The Kentucky and Ohio ones hit me. Lexington and Louisville are to vastly different cities with incompatible cultures. Louisville is an old industrial Catholic city, Lexington is the horse capital of the world (so they say) very agrarian and very Protestant. Those living in either city may travel to Frankfort, but they do not go to each other except for events, definitely not for work. Lexington is closer to Cincinnati both in style, culture and geography. Cincinnati itself is the major hub in the area pulling in people from West Virginia, northern Kentucky and most of Southern Ohio. Texas looks about right to me. My gut instinct is to also call Florida and the Northeast about on point. So, they made a pretty map. Wonder what the point of it is? Oh, hell, I did not catch this one: They ran out of time approaching the deadline? Ran out of money for the computer time? Why not run the data and see how many "mega" regions pop up and go from there? Found the link to the high-res versions of the maps hereThey took ZCTA data and fudged it until it looked cool. 'K. It looks cool. But if part of your method is "making it look cool" are we really learning anything from the process?

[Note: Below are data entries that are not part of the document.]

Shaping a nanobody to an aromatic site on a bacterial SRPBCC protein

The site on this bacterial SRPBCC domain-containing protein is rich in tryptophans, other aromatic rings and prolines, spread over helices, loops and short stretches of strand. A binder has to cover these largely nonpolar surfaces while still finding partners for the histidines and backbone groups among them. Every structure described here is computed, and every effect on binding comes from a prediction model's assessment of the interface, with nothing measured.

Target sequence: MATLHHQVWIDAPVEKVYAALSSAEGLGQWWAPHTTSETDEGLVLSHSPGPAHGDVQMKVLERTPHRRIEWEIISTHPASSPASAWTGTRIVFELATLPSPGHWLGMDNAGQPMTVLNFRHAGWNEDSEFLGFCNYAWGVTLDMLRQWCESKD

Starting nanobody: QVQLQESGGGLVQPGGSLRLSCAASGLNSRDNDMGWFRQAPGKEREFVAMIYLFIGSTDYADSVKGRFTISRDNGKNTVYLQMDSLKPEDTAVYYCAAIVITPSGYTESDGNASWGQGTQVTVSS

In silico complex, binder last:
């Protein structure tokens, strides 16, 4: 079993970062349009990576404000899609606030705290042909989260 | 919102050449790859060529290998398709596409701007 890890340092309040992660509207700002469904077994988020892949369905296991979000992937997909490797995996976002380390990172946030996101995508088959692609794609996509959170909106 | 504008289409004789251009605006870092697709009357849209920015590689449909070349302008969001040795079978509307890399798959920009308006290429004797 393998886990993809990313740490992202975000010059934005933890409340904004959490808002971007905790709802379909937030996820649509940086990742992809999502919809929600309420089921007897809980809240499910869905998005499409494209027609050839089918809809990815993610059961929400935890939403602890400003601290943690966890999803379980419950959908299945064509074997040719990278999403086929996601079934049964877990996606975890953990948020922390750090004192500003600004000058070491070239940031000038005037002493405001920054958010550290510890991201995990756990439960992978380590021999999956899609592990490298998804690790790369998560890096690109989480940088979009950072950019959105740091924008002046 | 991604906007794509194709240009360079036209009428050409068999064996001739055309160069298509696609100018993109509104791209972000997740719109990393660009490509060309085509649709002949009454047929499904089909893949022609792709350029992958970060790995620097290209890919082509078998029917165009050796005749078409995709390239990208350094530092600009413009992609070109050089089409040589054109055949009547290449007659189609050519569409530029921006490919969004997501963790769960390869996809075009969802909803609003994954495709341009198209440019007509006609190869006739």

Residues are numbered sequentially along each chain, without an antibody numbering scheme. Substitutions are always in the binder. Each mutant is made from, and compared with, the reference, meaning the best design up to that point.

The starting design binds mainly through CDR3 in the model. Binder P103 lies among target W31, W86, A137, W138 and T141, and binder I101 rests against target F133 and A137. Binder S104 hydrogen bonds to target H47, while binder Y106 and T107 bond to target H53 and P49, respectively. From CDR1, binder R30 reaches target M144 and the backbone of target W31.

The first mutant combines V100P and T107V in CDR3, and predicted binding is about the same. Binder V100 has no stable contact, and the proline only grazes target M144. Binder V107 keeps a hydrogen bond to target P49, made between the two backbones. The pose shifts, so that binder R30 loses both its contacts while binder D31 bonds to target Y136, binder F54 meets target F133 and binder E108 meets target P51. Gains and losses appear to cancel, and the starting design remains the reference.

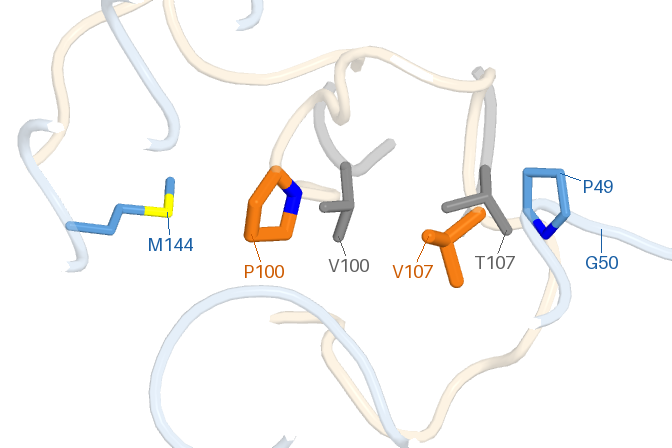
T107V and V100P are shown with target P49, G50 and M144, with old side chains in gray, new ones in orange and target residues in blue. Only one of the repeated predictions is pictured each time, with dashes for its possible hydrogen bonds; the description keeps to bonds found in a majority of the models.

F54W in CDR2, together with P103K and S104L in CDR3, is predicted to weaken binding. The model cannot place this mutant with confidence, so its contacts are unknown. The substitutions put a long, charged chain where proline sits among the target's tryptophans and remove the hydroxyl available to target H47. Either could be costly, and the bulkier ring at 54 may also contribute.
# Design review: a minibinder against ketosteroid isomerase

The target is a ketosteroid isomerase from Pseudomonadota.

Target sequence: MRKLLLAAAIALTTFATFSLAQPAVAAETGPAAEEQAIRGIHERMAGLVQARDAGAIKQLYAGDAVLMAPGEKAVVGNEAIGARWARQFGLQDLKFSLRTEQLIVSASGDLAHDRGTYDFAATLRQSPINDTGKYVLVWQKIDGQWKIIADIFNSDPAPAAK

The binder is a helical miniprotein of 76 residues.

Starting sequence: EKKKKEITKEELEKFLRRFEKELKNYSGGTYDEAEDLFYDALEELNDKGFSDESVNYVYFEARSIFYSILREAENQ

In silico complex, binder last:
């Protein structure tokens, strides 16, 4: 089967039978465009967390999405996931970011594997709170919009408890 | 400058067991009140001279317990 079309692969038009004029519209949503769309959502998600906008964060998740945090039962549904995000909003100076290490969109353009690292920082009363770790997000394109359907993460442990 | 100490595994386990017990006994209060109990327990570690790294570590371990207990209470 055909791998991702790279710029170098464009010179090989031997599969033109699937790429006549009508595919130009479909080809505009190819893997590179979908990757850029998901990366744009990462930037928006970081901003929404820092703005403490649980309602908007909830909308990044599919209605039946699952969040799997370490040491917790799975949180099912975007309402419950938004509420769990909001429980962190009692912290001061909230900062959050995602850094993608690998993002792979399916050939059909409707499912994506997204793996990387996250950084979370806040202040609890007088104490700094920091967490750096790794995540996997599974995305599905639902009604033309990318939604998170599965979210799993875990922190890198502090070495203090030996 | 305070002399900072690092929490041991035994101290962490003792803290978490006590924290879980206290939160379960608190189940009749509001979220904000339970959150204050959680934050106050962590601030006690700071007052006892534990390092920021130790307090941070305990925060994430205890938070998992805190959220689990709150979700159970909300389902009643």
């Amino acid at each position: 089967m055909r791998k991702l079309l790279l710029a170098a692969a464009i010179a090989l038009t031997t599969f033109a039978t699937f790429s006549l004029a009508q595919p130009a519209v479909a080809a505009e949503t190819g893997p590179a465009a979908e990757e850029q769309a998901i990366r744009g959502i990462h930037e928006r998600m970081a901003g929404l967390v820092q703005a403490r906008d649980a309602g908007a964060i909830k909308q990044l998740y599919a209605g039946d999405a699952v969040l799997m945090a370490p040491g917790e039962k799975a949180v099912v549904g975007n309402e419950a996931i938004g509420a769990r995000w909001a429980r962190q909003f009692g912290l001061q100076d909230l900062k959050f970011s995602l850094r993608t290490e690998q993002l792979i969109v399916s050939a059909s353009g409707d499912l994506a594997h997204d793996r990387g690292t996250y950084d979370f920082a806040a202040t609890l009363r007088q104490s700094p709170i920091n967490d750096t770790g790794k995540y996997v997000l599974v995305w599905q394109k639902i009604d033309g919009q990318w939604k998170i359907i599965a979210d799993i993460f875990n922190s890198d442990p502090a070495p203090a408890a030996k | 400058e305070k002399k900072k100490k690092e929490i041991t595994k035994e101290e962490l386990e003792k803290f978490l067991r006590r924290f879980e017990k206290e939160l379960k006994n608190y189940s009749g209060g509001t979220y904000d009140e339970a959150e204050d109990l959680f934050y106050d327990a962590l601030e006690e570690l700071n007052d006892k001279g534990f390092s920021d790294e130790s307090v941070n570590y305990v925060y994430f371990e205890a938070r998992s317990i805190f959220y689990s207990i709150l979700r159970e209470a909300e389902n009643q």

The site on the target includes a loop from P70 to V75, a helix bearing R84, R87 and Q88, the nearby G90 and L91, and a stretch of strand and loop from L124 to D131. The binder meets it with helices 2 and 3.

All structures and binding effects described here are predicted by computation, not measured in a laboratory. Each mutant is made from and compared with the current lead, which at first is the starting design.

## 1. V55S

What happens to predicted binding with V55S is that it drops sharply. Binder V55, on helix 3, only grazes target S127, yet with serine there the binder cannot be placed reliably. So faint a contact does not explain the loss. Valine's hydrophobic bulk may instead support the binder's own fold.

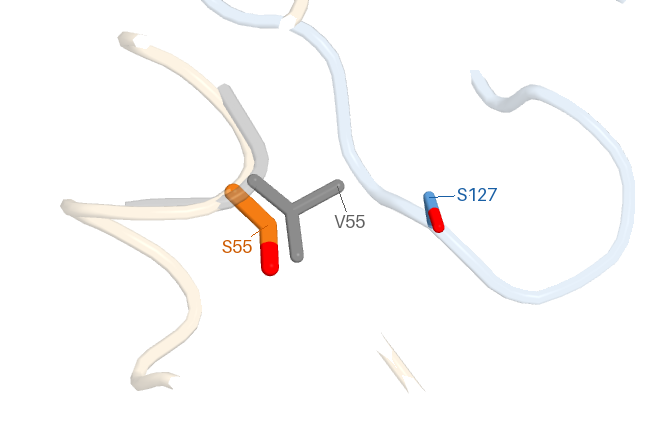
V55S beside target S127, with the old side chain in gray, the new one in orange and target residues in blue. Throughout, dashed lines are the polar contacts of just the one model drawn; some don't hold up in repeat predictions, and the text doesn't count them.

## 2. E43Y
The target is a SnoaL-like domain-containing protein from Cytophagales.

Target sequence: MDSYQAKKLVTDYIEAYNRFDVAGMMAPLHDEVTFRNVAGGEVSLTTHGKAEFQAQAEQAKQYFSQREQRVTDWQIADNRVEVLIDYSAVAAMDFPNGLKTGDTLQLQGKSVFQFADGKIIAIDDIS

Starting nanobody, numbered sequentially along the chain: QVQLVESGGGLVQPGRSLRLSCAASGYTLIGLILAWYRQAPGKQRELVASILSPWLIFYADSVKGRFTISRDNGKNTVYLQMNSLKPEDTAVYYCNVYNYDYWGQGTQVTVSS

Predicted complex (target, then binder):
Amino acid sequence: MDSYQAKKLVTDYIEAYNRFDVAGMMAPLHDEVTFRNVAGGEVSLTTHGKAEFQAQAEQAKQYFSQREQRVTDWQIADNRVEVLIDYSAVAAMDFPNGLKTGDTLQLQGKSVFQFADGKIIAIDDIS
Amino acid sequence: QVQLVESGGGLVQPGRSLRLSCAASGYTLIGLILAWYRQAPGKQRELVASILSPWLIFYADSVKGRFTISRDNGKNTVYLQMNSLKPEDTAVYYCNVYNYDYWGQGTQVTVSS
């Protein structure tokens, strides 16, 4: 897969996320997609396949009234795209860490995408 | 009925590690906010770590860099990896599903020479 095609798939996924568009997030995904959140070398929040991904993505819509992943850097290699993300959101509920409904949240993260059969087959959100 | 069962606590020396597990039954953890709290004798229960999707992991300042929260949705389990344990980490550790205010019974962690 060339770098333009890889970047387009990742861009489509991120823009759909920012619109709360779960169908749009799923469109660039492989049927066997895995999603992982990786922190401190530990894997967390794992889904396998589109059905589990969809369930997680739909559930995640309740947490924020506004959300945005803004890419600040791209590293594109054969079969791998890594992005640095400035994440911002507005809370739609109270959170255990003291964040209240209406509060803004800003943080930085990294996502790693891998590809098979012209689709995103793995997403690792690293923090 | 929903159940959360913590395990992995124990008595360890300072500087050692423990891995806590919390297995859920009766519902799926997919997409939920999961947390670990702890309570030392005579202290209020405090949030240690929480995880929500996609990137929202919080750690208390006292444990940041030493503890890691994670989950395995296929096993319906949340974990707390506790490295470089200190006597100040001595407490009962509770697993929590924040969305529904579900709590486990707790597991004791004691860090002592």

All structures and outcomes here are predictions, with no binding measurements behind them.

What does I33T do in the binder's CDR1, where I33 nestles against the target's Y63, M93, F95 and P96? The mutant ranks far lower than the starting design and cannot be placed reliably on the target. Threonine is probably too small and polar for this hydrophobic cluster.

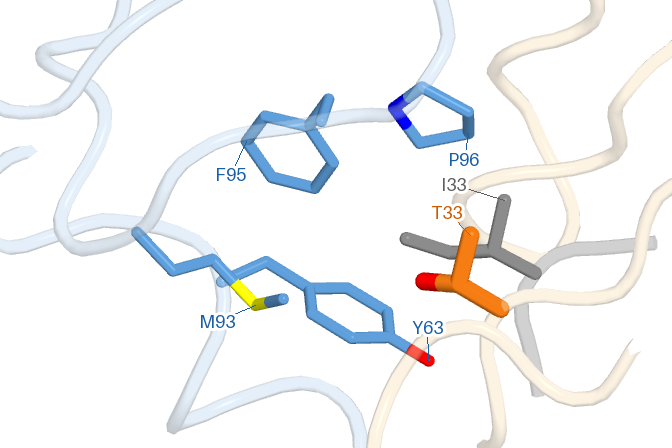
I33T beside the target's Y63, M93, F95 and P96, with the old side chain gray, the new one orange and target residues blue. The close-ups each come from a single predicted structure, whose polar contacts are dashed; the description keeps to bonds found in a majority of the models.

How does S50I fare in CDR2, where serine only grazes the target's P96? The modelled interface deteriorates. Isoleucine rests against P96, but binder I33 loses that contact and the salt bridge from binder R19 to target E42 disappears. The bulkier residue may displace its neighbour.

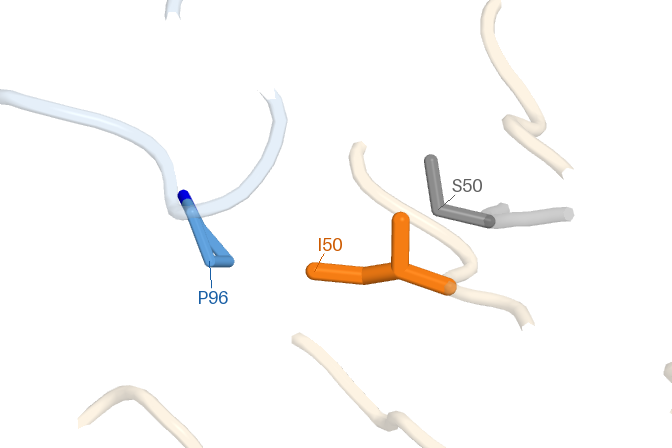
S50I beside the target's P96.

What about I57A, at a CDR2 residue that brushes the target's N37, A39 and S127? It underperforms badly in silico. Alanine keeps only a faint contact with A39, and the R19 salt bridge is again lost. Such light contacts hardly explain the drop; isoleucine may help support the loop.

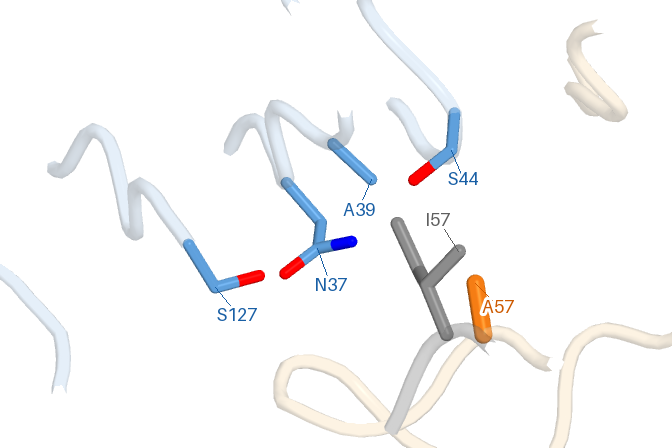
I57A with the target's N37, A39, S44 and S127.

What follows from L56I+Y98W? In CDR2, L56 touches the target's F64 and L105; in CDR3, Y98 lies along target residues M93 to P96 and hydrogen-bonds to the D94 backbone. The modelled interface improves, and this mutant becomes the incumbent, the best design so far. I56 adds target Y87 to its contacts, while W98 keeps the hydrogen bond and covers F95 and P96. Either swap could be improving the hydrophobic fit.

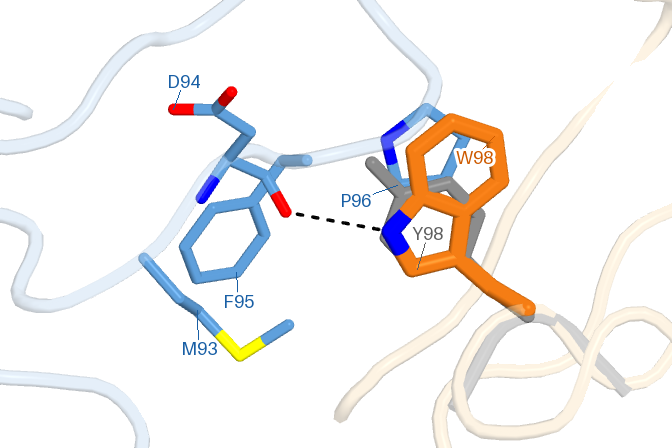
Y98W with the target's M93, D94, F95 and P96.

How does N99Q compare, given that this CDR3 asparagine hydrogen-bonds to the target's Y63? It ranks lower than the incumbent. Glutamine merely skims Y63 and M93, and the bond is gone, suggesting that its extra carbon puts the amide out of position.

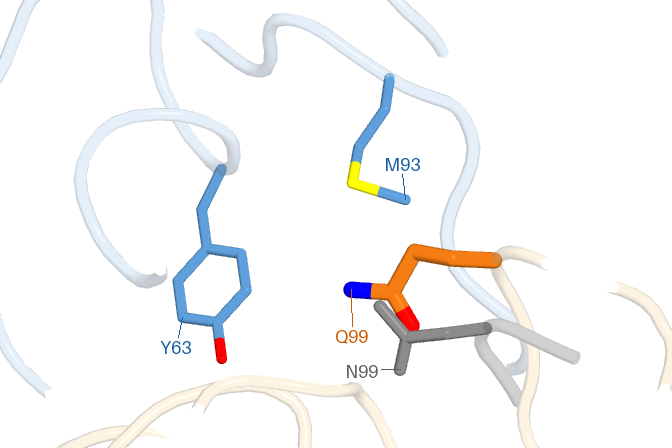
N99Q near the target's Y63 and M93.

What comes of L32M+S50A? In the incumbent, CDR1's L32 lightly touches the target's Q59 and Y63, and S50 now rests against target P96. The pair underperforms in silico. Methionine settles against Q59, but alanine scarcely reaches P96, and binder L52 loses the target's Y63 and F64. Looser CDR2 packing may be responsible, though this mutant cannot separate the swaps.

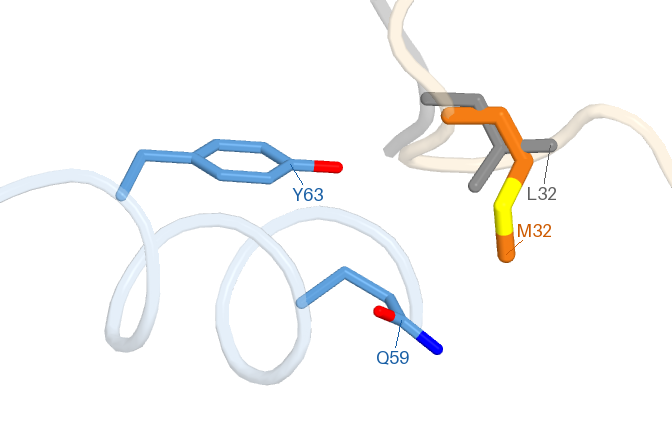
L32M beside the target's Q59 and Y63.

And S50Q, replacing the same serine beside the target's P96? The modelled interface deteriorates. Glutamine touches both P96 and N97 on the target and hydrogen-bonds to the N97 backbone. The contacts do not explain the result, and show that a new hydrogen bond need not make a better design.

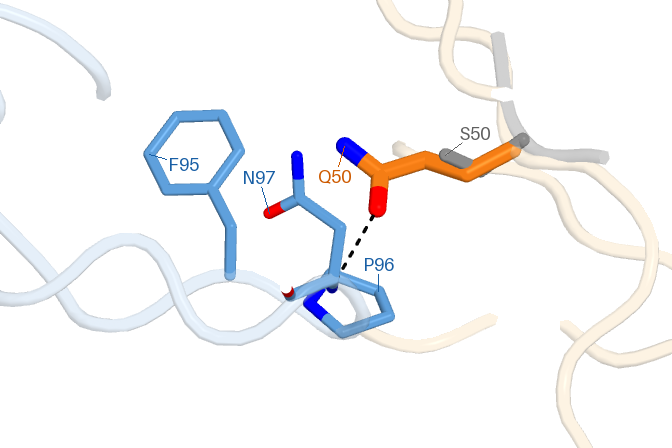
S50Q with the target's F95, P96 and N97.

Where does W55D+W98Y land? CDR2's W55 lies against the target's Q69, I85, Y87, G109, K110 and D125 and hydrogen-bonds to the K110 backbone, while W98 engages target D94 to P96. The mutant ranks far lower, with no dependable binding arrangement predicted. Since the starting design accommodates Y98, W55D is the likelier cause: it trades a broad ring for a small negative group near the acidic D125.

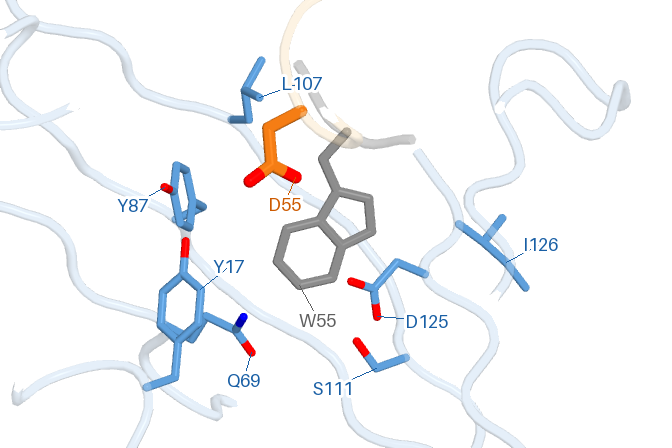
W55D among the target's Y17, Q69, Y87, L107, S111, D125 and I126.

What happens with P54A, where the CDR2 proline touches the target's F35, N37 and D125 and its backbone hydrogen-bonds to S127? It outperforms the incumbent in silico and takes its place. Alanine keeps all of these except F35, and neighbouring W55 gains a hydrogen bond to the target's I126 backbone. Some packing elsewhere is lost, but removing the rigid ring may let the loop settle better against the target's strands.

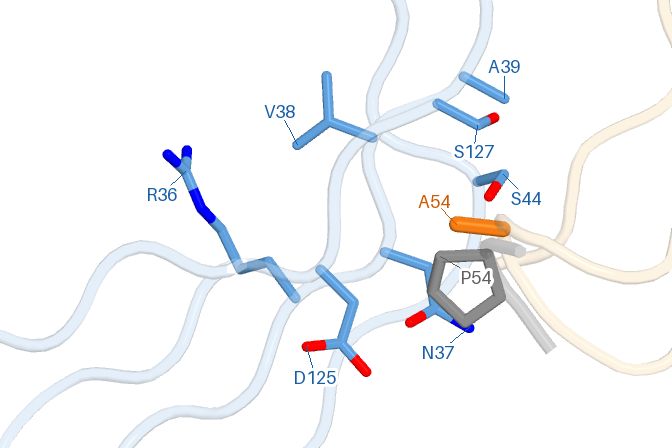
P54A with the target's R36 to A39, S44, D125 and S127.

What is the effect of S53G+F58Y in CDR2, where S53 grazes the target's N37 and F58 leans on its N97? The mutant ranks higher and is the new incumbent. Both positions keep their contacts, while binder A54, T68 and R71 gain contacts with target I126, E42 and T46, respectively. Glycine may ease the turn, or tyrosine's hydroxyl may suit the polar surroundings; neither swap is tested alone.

One of the decisions the researchers made was to limit the algorithm to 50 megaregions, which can be seen in the map above, where every node is colored according to the region it belongs to. This made the map more plausible visually. While 50 may sound like an arbitrary number, it makes sense mathematically because a very high percentage of commutes lie entirely within a megaregion relative to paths that cross boundaries between regions.
One of the things veen and I did when we were citing the birth center is deal with isochrones. See, when you're talking about people and what kind of bullshit they'll put up with, distance matters fuckall. For example, it took me longer to get from Playa Del Rey to Pasadena (30 mi) when living in LA than it took me to get from Snohomish County to Mount Rainier (76 mi) because there's only 6 million people in the way, as opposed to 18 million. If you get an ESRI demographic & income profile they'll break things down by "10 minute drive time radius." I'd already run the numbers on bunch of client data for two birth centers and determined that 80% of all clientele comes from 15 minute drive-time (less traffic). But isochrones are iterative and time-consuming so no wonder they didn't run this analysis on it... because really, it would have told them what we already know. I mean... one of them is a grad student. They probably started working on it and determined that the sun would be a cinder before they ran isochrones on an entire census dataset. So they made some pretty pictures instead.